═══ EXCERPTED DATA

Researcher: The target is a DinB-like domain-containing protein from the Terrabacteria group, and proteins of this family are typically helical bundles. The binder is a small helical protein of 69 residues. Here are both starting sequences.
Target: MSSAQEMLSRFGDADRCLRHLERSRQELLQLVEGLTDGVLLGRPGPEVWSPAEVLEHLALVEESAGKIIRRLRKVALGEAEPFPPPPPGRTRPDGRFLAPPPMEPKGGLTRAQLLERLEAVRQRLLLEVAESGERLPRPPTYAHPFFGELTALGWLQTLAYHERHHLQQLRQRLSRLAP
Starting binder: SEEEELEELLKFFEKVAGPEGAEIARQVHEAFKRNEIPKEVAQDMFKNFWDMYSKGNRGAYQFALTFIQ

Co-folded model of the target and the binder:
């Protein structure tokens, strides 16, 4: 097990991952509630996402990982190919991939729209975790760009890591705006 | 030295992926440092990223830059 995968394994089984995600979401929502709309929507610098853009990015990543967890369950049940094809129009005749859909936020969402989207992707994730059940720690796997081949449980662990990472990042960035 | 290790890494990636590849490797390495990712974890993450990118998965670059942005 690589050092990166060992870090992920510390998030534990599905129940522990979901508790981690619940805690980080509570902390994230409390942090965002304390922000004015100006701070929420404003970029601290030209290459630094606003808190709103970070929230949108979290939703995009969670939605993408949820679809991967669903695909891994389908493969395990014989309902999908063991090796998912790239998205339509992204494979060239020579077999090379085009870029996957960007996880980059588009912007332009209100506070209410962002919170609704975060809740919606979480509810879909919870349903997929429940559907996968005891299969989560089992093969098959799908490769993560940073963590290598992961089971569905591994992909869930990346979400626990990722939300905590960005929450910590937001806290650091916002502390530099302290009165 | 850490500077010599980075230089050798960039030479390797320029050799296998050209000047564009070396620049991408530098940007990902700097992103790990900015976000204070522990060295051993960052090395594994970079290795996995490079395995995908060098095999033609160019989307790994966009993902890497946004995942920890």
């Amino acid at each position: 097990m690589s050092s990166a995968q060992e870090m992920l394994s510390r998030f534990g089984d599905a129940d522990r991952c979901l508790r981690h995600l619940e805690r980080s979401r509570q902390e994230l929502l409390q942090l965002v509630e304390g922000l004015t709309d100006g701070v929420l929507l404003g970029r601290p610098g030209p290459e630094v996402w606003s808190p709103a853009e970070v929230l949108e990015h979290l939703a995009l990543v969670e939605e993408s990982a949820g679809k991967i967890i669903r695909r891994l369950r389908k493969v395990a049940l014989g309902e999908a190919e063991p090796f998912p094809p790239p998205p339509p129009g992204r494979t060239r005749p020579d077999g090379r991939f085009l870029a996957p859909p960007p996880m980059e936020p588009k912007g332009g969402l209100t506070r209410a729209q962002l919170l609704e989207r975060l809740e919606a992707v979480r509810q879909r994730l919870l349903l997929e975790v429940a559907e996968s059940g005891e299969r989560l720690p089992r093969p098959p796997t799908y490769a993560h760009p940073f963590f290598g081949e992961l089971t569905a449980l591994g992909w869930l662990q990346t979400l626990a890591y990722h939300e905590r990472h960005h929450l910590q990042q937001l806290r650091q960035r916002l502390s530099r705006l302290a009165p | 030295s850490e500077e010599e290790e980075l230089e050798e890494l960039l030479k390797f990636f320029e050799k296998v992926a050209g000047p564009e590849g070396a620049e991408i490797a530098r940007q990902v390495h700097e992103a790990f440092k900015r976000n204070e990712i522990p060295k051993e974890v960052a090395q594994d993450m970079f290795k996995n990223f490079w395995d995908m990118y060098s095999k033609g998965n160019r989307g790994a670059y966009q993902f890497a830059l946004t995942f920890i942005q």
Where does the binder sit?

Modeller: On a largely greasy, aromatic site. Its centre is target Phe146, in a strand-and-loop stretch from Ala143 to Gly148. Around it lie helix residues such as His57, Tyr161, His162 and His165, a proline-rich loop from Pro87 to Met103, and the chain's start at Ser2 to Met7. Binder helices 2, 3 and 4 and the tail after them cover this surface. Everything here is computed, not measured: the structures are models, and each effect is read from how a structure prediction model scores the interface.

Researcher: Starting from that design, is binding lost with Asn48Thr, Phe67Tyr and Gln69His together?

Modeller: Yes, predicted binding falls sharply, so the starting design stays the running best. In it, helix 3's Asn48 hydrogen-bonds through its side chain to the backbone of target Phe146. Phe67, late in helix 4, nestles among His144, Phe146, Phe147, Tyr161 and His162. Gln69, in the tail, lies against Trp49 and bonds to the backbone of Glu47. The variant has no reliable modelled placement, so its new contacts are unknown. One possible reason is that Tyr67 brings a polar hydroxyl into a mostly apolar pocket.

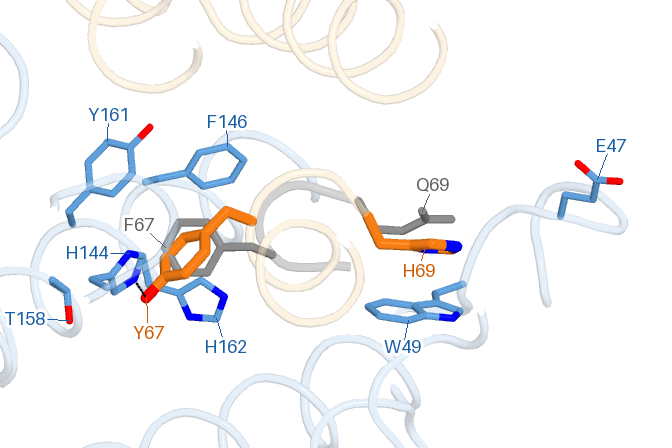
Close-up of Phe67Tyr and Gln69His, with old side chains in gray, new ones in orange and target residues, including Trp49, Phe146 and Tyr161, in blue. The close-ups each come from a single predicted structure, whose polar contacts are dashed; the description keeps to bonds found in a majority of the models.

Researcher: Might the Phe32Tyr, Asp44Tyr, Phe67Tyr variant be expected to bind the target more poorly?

══════

* WHAT THIS TASK INVOLVES *
Find the lines in the records that contain the word "design", then copy every one of them.

* TASK SOLUTION *
Researcher: Starting from that design, is binding lost with Asn48Thr, Phe67Tyr and Gln69His together?
Modeller: Yes, predicted binding falls sharply, so the starting design stays the running best. In it, helix 3's Asn48 hydrogen-bonds through its side chain to the backbone of target Phe146. Phe67, late in helix 4, nestles among His144, Phe146, Phe147, Tyr161 and His162. Gln69, in the tail, lies against Trp49 and bonds to the backbone of Glu47. The variant has no reliable modelled placement, so its new contacts are unknown. One possible reason is that Tyr67 brings a polar hydroxyl into a mostly apolar pocket.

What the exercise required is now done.